Старая театральная Москва | страница 2



Из журнальных тараканов
Самый скучный таракан —
Господин Иван Иванов,
Театральный критикан…

Он пишет в статье «Петроний театрального партера» – «К чести Кругликова, он не был беспристрастен. Евнухи беспристрастно проходят среди красавиц гарема». Он без всякого конфуза, с обезоруживающим бесстыдством, рассказывает о своей восторженной оде в честь какой-то красавицы итальянки, выступавшей в опере «Сельская честь», и не умевшей совершенно петь. И когда, привлечённая восторженной статьёй Дорошевича, публика переполнила театр и с великим недоумением слушала певицу, не умеющую петь и даже не знающую партии, то Дорошевич, не без добродушного ехидства, замечает «фонды театральной критики в этот вечер стояли не особенно высоко». Он пишет как-то, по поводу оперы Дебюсси «Пелеас и Мелисанда»: «Разве мы приходим в театр наслаждаться? Мы приходим судить. Мы – присяжные заседатели».

Дорошевич, по свойству своего дарования, крайний импрессионист. Достаточно было какой-нибудь одной подробности пленить его – и под его пером вырастал нередко целый портрет, в который он был влюблён и в который приглашал влюбляться. Я помню огромный фельетон его в «России», посвящённый чешке-актрисе, Бэле Горской, старавшейся устроиться на русской сцене. Благодаря блестящему фельетону Дорошевича, эта чешка продержалась с трудом год на русских сценах, и затем канула в неизвестность. Дорошевича пленило, во-первых то, что она была красива, во-вторых, то, что она была «сестра-славянка», в третьих, то, что она читала монологи не тёплым, «неточным» русским голосом, а декламировала с оттенком иностранного романтизма. Всё это показалось ему оригинальным и крайне любопытным, хотя это не было ни тем, ни другим, и коверкание русской речи чешским акцентом вскоре прискучило и оказалось нестерпимым. Но как говорит по адресу художника герой Бурже: «всё для вас является материалом», всё, что даёт художнику возможность проявить его собственное «я».

К очеркам Дорошевича о театральной Москве и следует подходить с этой стороны. В них много наблюдательности, юмора, тонкой подчас иронии, иной раз промелькнёт нотка грусти, – и всего менее в этих очерках театральной эстетики, теории и поучительности.
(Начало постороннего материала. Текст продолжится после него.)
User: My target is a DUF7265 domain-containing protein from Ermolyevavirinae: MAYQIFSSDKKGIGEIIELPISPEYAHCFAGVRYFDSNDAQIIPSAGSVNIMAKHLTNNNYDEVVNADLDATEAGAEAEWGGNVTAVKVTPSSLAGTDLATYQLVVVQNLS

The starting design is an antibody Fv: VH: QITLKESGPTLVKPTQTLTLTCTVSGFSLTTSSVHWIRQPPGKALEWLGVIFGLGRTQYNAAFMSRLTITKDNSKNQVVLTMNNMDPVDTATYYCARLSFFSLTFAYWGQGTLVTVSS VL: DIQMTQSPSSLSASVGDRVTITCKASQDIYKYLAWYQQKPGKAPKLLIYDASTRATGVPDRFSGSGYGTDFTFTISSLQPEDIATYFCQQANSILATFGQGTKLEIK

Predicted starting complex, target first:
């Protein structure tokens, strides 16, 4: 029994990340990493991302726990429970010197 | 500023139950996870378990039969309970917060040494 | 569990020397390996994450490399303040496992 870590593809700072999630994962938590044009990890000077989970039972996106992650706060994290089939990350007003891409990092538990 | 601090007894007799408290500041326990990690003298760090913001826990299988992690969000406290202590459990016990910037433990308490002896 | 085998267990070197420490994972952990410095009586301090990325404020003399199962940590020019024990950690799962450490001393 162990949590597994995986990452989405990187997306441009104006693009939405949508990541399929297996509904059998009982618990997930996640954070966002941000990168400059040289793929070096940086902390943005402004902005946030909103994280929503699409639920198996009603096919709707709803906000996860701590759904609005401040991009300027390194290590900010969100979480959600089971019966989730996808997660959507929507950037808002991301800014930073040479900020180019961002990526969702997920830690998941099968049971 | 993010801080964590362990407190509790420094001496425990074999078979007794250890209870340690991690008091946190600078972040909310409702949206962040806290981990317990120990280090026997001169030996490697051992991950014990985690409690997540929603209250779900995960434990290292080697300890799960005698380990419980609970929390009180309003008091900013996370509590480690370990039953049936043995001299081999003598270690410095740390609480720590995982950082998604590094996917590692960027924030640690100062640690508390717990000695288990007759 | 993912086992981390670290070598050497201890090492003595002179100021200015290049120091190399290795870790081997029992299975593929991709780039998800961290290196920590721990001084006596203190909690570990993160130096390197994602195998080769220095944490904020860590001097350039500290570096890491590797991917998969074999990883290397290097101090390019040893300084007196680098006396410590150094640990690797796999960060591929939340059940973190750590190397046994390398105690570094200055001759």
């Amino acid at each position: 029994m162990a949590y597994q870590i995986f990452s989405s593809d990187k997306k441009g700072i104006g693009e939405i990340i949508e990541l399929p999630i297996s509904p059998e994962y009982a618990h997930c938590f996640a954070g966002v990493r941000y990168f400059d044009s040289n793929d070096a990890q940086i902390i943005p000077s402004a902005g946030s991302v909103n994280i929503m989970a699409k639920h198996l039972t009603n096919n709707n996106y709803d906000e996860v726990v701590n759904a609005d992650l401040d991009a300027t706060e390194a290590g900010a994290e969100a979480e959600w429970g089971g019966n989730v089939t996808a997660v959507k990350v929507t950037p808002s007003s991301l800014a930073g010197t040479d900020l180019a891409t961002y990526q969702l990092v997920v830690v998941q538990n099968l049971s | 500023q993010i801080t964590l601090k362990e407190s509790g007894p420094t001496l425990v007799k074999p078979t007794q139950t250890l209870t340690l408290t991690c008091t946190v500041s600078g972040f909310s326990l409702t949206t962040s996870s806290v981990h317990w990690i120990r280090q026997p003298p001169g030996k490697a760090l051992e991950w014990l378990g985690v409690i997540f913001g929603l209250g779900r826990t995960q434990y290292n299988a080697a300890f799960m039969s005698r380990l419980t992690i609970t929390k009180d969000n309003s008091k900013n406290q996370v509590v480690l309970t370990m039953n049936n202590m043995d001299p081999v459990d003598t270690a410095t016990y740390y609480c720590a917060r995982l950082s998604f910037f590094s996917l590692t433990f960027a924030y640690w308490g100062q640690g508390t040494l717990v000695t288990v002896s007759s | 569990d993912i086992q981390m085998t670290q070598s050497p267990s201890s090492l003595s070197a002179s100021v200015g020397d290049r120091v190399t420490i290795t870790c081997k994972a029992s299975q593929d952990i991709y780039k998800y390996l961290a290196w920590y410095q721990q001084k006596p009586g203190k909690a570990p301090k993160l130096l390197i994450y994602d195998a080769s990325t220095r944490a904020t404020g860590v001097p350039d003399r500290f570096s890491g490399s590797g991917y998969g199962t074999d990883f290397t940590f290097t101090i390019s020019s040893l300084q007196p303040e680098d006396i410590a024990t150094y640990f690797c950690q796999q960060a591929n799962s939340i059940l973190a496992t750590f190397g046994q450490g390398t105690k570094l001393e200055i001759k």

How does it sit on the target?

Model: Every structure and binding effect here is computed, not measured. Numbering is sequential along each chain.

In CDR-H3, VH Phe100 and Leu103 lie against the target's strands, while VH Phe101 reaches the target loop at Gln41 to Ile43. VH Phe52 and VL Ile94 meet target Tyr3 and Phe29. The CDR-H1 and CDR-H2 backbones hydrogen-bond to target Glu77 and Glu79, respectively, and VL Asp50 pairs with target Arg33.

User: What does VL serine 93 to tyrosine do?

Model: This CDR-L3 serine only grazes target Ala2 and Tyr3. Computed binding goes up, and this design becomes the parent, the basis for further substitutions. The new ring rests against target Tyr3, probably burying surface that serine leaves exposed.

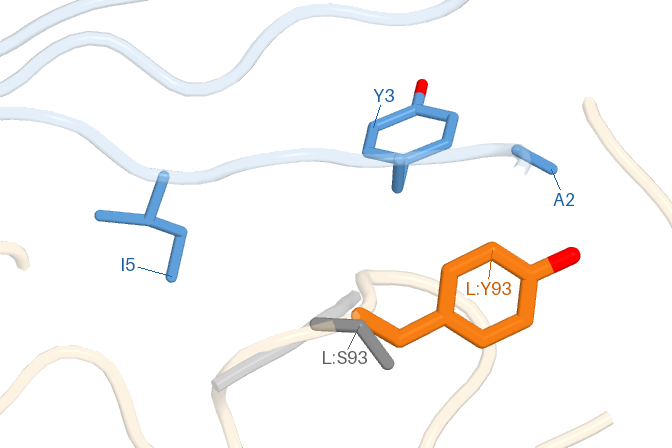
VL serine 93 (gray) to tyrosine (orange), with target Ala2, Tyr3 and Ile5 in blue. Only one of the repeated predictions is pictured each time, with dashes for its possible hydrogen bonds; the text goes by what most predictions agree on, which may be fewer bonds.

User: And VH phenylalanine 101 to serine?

В своё время значительная часть этих очерков переживалась читателями совершенно так, как и само театральное впечатление от спектакля: новая реминисценция уже испытанного наслаждения. Художественные элементы очерков Дорошевича, разумеется, остались нетронутыми; всё остальное имело мало значения для него, и, следовательно, к этому и не должно предъявлять особенно строгих требований.